Exercise prompt. Copy out every line of the records in which "against" can be found.

(Stored items)
______________________________
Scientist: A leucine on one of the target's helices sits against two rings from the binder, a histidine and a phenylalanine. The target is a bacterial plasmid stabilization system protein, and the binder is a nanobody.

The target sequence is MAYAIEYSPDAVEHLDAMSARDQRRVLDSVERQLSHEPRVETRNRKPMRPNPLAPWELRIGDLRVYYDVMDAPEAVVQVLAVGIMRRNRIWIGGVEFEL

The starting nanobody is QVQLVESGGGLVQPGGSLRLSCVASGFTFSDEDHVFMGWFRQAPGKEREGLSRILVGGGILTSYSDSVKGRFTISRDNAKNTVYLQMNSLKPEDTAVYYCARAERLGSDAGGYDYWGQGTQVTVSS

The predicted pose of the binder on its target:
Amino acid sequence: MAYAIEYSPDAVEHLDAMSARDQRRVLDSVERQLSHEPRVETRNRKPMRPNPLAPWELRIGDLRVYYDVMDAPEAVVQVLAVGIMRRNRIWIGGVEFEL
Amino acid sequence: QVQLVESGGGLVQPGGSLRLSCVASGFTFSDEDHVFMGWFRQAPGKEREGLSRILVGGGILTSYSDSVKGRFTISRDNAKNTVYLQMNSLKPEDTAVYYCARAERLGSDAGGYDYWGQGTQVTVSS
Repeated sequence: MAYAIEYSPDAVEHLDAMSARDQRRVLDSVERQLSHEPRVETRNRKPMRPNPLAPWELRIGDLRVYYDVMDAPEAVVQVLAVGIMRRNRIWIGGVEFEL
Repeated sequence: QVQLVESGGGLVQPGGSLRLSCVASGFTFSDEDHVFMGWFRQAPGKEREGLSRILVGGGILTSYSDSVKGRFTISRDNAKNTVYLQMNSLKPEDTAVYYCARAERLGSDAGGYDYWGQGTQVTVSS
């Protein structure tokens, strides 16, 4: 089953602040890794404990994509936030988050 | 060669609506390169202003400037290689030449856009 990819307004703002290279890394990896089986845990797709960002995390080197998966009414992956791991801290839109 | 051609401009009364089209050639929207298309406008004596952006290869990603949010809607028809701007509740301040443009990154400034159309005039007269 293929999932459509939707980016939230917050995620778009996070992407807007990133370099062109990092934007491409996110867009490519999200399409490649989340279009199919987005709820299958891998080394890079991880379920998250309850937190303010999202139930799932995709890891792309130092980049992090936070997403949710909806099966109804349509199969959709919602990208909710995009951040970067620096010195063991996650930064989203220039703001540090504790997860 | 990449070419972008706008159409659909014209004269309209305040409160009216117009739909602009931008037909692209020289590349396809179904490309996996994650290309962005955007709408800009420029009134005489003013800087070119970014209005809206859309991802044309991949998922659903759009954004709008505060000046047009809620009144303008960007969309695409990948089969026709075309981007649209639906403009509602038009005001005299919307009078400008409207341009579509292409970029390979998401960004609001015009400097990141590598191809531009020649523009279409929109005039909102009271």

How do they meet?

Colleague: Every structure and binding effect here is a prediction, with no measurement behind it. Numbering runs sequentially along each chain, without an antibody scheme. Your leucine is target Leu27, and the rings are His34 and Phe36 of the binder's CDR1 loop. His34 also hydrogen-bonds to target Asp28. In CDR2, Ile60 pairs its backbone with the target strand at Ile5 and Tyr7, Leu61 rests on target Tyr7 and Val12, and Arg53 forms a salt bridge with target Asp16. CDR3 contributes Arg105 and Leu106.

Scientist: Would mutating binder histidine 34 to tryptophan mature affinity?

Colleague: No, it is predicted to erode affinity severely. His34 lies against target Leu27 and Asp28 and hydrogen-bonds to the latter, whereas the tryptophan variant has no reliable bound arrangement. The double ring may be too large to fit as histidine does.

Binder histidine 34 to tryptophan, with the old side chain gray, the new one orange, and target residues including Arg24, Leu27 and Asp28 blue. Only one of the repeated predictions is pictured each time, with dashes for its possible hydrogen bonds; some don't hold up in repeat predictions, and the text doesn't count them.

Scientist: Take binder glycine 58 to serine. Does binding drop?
______________________________
Answer box.
Scientist: A leucine on one of the target's helices sits against two rings from the binder, a histidine and a phenylalanine. The target is a bacterial plasmid stabilization system protein, and the binder is a nanobody.
Colleague: No, it is predicted to erode affinity severely. His34 lies against target Leu27 and Asp28 and hydrogen-bonds to the latter, whereas the tryptophan variant has no reliable bound arrangement. The double ring may be too large to fit as histidine does.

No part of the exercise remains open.